This experiment is divided into two parts. First one is
about sampling theory and the second part is about Analog to Digital conversion The sampling theorem shows that a continuous-time bandlimited signal may be represented perfectly by its sample at uniform intervals. In other words, the continuous-time signal may be reconstructed perfectly from its samples; sampling at a high enough rate is information-lossless There is a simple pulse modulation technique called Pulse Amplitude Modulation (PAM) which is proved to be more power efficient than the PWM and consumes constant power for individual pulses. In PAM the amplitude of the individual pulses are varied according to the amplitude of the modulating signals.
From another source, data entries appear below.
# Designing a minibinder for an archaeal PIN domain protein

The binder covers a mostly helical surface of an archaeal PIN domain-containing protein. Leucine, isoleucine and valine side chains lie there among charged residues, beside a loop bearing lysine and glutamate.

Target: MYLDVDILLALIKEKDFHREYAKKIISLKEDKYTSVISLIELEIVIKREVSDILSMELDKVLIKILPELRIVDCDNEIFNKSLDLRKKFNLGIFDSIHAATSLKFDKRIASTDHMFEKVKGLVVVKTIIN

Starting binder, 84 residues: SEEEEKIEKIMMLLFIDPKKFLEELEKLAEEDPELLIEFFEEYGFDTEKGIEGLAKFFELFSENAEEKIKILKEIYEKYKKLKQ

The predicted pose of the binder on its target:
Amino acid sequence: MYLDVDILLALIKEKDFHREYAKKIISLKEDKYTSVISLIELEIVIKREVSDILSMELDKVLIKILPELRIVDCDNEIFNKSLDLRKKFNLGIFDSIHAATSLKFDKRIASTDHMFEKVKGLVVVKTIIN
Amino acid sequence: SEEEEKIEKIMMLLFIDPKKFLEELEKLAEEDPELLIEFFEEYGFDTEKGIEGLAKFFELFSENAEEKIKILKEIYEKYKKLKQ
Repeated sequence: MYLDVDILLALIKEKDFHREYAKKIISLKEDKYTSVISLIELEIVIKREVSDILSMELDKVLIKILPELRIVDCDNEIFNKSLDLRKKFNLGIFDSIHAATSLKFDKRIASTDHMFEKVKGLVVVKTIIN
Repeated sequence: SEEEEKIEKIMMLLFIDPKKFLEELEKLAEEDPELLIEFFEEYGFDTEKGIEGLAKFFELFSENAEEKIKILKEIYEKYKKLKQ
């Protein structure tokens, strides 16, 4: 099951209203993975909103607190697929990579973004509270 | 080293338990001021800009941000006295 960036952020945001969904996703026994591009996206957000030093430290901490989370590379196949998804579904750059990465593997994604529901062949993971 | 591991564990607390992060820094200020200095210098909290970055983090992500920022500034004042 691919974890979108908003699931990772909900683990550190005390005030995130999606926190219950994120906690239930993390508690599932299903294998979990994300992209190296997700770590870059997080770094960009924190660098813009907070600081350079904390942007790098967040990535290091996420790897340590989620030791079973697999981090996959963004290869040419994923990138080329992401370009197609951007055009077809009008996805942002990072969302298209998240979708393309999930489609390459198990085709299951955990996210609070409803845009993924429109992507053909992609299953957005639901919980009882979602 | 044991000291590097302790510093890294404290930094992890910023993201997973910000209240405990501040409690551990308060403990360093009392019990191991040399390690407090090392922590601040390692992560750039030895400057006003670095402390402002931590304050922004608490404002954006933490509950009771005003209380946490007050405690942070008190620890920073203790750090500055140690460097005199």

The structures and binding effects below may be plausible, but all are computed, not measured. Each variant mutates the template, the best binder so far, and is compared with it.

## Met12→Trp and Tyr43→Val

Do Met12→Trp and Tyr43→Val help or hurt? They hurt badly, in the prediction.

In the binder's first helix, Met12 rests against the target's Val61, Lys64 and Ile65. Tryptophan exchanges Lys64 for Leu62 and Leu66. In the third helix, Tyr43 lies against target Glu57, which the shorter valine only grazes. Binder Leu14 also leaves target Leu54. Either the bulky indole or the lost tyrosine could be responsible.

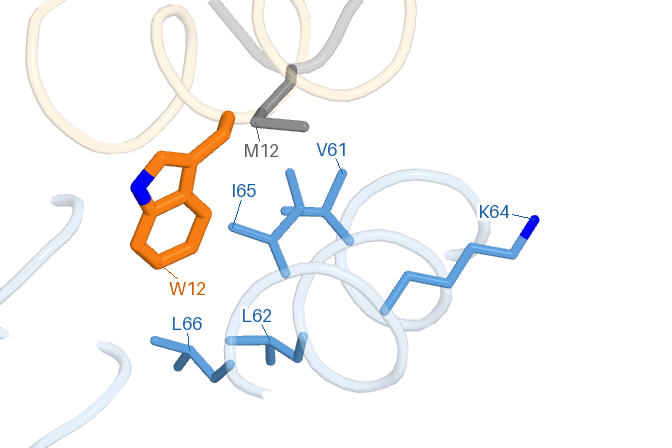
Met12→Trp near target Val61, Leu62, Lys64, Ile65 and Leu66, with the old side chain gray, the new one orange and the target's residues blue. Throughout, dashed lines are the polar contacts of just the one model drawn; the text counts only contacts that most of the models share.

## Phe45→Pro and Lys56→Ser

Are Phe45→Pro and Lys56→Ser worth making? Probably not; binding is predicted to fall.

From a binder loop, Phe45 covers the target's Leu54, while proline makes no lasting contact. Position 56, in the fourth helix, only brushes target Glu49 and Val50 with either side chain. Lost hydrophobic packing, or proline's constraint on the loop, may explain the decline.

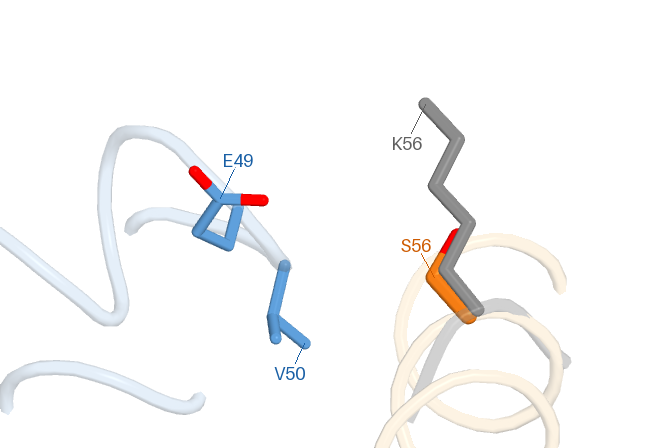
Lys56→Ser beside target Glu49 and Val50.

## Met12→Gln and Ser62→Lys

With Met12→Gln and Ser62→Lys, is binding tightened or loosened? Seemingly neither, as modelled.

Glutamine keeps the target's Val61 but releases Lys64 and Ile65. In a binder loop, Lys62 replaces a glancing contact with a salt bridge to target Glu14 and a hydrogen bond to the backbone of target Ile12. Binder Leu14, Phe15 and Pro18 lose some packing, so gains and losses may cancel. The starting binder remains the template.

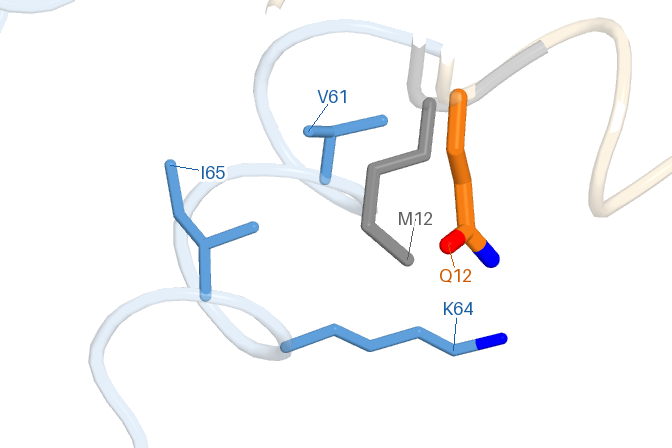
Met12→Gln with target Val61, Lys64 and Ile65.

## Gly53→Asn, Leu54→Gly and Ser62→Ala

The PAM modulator and demodulator circuits simple compared to other kind of modulation and demodulation techniques. There are two kinds of PAM one in which the pulses have the same polarity and the other in which the pulses can have both positive and negative polarity according to the amplitude of the modulating signal. A sample and hold circuit is an analog device that samples the voltage of a continuously varying analog signal and holds its value at a constant level for a specified minimum period of time. Sample and hold circuits and related peak detectors are the elementary analog memory devices. Aliasing is an effect that causes different signals to become indistinguishable (when sampled. It also refers to the distortion or artifact that result when the signal reconstructed from samples is different from the original continuous signal. Aliasing has the effect of producing sounds of lower frequency from sounds that are higher in frequency than the Nyquist frequency. Once aliasing has occurred, it is absolutely impossible to distinguish a component generated by aliasing from one that was actually present in the input signal. This effect is one of the most common sources of distortion in digitized waveforms Analog-to-digital conversion is an electronic process in which a continuously variable signal is changed, without altering its essential content, into a multi-level signal. The input to an analog-to-digital converter (ADC) consists of a voltage that varies among a theoretically infinite number of values. The output of the ADC, in contrast, has defined levels or states. For conversion into digital the sampled signal is quantized. In this process each sample is compared to a
standard scale of discrete values and is given a binary number
representing its approximate amplitude CONLUSION: A message signal may originate from a digital or analog source. If the message signal is analog in nature, then it has to be converted into digital form before it can transmitted by digital means. The process by which the continuous-time signal is converted into a discretetime signal is called Sampling. Sample and hold circuits are used in linear systems. In some kinds of analog-to-digital converters, the input is compared to a voltage generated internally from a digital-toanalog converter (DAC). The circuit tries a series of values and stops converting once the voltages are equal, within some defined error margin. aliasing occurs when a signal to be sampled contains energy at frequencies above the sampling Nyquist frequency The simplest digital signals have only two states, and are called binary. All whole numbers can be represented in binary form as strings of ones and zeros.